I'm just a beginner with no talent. Maybe you could give me some idea on how to do it.
mysql_select_db("hospital", $con);
$result = mysql_query("SELECT * FROM t2 WHERE ADDRESS='{$_POST["address"]}'");
echo "<table border='1'>
<tr>
<th>HospNum</th>
<th>RoomNum</th>
<th>LastName</th>
<th>FirstName</th>
<th>MidName</th>
<th>Address</th>
<th>TelNum</th>
<th>Nurse</th>
</tr>";
while($row = mysql_fetch_array($result))
{
echo "<tr>";
echo "<td>" . $row['HOSPNUM'] . "</td>";
echo "<td>" . $row['ROOMNUM'] . "</td>";
echo "<td>" . $row['LASTNAME'] . "</td>";
echo "<td>" . $row['FIRSTNAME'] . "</td>";
echo "<td>" . $row['MIDNAME'] . "</td>";
echo "<td>" . $row['ADDRESS'] . "</td>";
echo "<td>" . $row['TELNUM'] . "</td>";
echo "<td>" . $row['NURSE'] . "</td>";
echo "</tr>";
}
echo "</table>";
mysql_close($con);
?>
As a suggestion, I do not think displaying the values inside of a textbox is the best idea. With that being said, you achieve your results by performing the following
while($row = mysql_fetch_array($result)) {
echo "<input type=\"text\" value='" . $row['HOSPNUM'] . "'><br />";
echo "<input type=\"text\" value='" . $row['ROOMNUM'] . "'><br />";
....
}
You would need to escape the " inside of the text boxes by using PHP's escape special character \
You need to search from your present tables and use AJAX to notify the user.

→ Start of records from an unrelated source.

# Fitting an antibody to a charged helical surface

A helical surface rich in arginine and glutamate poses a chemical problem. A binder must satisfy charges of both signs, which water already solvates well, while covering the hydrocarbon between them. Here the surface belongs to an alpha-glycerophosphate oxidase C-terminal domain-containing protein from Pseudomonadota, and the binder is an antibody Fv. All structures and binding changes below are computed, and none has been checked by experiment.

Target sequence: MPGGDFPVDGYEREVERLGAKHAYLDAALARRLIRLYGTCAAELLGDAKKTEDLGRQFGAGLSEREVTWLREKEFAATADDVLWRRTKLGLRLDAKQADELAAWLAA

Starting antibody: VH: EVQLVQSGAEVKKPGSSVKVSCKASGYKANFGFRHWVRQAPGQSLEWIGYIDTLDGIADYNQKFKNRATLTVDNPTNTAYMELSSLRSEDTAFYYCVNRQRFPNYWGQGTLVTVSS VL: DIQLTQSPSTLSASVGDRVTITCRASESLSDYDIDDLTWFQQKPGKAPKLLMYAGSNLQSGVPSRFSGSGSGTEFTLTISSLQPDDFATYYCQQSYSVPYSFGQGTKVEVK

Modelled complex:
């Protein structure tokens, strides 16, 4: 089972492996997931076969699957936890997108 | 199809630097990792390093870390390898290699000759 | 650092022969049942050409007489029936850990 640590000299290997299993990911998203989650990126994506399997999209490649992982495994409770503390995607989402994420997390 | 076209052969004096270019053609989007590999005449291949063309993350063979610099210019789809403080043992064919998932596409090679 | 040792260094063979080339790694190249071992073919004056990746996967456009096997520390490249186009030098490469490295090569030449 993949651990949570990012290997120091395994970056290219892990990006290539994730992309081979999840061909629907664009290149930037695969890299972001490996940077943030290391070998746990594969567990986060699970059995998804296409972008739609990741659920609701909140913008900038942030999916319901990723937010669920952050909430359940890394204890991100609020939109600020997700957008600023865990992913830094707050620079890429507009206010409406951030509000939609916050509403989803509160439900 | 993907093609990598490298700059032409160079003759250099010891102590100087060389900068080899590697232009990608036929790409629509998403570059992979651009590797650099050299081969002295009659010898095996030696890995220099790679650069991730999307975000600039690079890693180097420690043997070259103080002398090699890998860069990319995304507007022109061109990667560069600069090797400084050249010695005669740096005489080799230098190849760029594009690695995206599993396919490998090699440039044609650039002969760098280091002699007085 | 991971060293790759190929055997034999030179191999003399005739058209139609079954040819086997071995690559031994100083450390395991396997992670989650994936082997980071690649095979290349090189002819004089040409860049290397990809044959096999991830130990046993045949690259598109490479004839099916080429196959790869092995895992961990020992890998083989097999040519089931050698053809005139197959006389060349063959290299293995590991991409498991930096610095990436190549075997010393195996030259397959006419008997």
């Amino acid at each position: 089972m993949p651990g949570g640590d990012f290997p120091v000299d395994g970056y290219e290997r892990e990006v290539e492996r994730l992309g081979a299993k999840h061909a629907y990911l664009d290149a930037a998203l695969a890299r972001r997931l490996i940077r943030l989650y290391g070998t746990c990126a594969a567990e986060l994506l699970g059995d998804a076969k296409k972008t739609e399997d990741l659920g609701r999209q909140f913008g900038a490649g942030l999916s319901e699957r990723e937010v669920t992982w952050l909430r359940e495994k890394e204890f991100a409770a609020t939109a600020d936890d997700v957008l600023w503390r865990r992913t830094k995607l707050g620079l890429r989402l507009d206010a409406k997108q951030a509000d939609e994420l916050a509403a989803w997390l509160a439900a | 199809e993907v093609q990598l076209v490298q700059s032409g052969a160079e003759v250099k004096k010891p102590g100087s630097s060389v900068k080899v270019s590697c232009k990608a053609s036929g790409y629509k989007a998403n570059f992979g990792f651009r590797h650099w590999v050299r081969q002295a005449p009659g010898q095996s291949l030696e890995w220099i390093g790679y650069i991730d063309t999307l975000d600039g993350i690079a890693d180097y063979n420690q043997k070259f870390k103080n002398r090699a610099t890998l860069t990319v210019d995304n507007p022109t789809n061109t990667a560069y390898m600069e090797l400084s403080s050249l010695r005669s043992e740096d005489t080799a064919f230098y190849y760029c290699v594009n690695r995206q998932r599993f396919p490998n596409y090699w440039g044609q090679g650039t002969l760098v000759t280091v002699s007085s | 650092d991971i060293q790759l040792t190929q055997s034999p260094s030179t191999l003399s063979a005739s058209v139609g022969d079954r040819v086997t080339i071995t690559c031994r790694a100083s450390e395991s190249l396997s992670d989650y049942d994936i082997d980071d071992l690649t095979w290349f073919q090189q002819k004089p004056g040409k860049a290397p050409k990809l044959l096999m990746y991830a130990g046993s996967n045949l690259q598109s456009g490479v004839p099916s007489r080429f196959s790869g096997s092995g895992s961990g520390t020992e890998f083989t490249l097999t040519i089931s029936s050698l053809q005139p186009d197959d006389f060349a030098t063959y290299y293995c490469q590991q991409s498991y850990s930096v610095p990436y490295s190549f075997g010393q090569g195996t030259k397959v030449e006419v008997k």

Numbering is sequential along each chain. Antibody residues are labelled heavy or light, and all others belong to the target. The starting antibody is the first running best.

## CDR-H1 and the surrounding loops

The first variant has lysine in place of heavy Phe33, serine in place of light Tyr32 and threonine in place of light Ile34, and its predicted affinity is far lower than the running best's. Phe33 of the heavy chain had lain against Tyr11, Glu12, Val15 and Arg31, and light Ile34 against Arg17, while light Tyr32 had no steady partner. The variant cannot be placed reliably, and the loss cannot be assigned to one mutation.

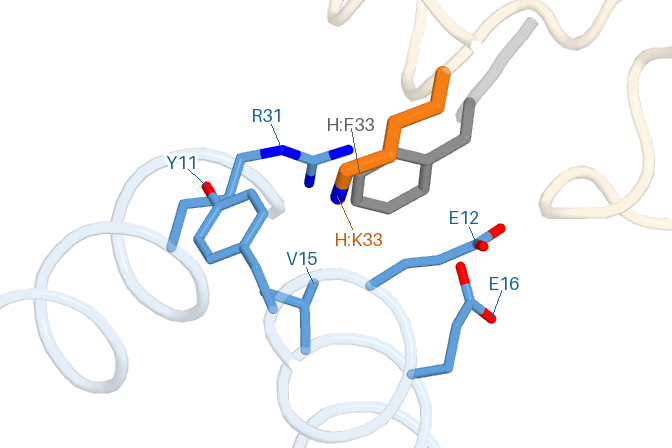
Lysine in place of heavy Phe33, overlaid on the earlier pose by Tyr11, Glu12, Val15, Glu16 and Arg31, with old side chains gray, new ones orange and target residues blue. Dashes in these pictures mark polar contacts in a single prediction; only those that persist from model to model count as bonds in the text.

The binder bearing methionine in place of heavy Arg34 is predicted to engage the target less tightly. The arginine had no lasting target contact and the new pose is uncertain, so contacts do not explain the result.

I would suggest you look into a framework in PHP which would help you a LOT since you are just starting your projects. List of frameworks can be found at http://www.phpframeworks.com/
As far as i could understand your question, you want to retrieve data from mysql based on the input of the text boxes. This is how you can go about it:
<form action="yourpage.php">
<input type="text" name="text1">
<input type="text" name="text2">
<input type="text" name="text3">
</form>
Now you can retrieve data from mysql using where clause.
select * from table where text1 = 'text1' and text2 = 'text2' and text3 = 'text3'
Note: You need to change the names in form and query as per your requirement.